The wounded self might say, "I'm taking loving care of myself when:
- "I reward myself with chocolate cake after a really hard day."
- "I withdraw and feel justifiably angry when someone makes unreasonable demands on me."
- "I get really angry when someone is being disrespectful to me or not doing what they said they would do."
- "I tell someone my feelings when he or she has hurt or upset me to make them responsible for me."
- "I chill out and reduce my stress with drugs or alcohol."
- "I reward myself after a stressful week by buying new clothes or new toys, even when I can't afford them."
- "I like to stay up late to watch a favorite show, even if I'm really tired the next day."
- "I listen to others complain because I want to be a good person and not hurt their feelings."
Our loving adult sees these situations completely differently. The loving adult might say, "I'm taking loving care of myself when:
- "I give myself the love I really need rather than pacifying myself with chocolate cake.

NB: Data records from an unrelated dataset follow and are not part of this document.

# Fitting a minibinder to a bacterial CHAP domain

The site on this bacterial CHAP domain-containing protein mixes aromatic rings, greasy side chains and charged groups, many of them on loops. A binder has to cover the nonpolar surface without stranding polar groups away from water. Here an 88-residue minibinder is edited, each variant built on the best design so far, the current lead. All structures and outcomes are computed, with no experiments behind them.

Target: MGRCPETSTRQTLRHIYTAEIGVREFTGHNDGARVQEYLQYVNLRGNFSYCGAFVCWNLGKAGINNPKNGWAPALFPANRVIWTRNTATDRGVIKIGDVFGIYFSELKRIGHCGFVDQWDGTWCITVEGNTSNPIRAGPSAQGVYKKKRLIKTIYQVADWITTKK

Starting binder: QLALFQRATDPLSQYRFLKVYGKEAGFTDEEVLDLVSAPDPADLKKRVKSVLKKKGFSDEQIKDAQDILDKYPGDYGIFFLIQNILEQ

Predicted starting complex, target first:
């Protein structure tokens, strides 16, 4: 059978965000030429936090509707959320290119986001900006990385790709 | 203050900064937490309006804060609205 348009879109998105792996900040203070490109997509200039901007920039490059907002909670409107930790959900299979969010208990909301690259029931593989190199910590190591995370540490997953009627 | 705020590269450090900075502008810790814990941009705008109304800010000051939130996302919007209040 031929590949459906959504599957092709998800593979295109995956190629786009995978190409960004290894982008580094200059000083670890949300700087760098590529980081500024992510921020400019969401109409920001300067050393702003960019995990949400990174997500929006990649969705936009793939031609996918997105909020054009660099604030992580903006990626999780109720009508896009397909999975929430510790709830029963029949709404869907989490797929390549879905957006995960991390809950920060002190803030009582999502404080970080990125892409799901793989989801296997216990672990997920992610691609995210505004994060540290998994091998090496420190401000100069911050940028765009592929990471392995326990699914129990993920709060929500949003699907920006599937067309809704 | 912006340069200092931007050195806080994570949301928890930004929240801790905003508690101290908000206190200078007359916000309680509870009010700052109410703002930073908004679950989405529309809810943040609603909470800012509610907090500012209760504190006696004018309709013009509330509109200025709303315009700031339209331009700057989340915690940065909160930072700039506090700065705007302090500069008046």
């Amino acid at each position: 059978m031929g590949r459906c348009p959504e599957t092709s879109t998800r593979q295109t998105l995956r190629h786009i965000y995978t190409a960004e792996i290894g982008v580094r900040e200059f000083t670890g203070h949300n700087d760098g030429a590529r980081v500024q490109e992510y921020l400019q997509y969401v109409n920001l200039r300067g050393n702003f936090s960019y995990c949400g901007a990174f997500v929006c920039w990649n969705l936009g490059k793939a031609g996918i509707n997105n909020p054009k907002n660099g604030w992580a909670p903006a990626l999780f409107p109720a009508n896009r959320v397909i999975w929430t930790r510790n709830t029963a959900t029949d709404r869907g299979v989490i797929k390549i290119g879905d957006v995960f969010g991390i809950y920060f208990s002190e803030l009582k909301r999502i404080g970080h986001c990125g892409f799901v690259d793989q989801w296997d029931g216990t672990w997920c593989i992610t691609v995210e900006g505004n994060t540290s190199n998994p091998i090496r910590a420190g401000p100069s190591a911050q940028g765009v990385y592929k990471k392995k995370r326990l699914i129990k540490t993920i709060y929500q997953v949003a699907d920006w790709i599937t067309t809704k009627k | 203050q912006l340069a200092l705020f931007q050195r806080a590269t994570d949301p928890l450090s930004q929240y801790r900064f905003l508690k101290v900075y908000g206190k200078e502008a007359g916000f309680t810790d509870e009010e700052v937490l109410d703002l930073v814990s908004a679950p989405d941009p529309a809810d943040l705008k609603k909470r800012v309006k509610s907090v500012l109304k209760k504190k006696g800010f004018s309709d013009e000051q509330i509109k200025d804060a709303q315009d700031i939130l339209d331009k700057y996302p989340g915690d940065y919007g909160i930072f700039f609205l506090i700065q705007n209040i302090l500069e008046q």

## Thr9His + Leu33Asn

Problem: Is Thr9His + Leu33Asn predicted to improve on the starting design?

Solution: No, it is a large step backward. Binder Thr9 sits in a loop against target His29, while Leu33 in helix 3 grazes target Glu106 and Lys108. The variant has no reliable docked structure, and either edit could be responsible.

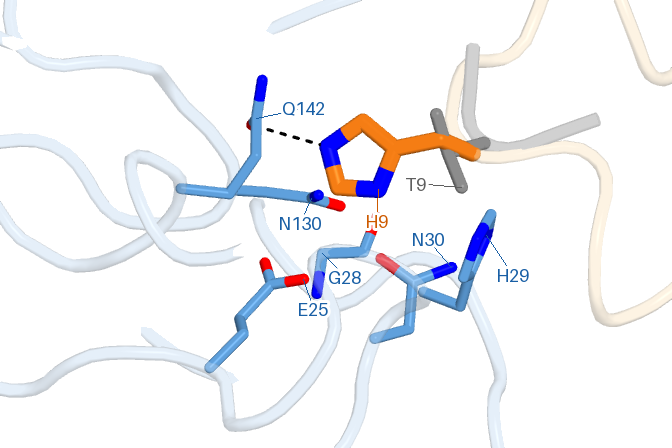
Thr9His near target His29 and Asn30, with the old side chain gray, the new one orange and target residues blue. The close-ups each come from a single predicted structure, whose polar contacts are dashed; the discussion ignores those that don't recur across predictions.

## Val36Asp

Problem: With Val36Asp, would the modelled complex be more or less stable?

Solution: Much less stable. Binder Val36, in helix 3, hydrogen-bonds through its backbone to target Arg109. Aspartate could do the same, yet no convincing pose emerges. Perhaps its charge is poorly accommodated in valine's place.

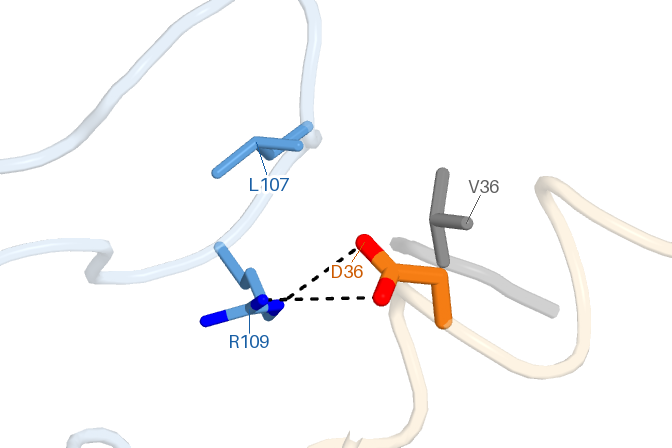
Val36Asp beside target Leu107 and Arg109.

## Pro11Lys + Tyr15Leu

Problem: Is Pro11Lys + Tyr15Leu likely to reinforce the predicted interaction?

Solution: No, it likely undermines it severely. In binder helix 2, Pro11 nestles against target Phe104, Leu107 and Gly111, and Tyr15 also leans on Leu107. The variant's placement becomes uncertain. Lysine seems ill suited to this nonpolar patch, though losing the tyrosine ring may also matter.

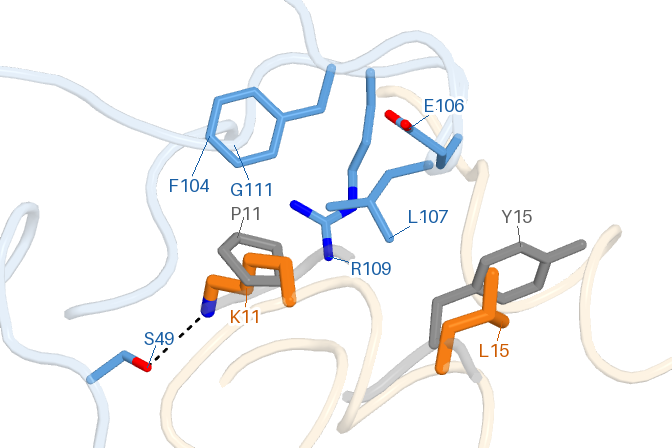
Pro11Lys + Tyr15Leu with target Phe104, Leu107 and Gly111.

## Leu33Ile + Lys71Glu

I care about my health, so I don't often indulge in eating things that do not contribute to my health and well-being."
- "When someone makes unreasonable demands on me, I speak up in my own behalf, stating a clear limit regarding how I expect to be treated. I disengage from the conflict without anger if the person continues to treat me with disrespect."
- "I acknowledge, embrace and release my loneliness in the face of others' disrespectful or resistant behavior. I accept my helplessness over others' behavior rather than get angry in an attempt to control them. With the help of my Higher Power, I then decide how to be a loving advocate for myself if another continues to treat me badly."
- "When I am hurt or upset by another's behavior, I do my inner work to discover what I am telling myself that is hurting or upsetting me. When I am open and clear, I may approach the other with an intent to learn about the good reasons for his or her behavior."
- "When I am stressed, I do inner work to discover what I am telling myself that is stressing me out. I may occasionally consume some substances, such as wine, for the pleasure of it or the social enjoyment of it, but not addictively to avoid responsibility for my stress."
- "I may buy new clothes or toys for the pleasure of it, but not as an addictive way out of stress. Nor do I buy things when it would put me into financial distress."
- "Because my health and well-being are really important to me, I get to sleep early enough to make sure that I'm not tired the next day. If I have a favorite show that I don't want to miss, I tape it and see it another time."
- "When others are complaining or dumping their negativity onto me, I speak my truth by saying something like, 'It really doesn't feel good to have you dump your negativity onto me. I'd be happy to be of help to you if you want help, but I'm not willing to be a dumping ground for your misery.' If the person does not respect this limit, then I end the conversation or stop spending much time with that person."
Loving self-care is never about controlling others or avoiding our own feelings. Being a loving advocate for ourselves is about taking the action - guided by our Higher Power - that brings about deep inner peace and joy. It is not a momentary addictive action, but an action that truly takes care of our physical, emotional, financial and spiritual well-being.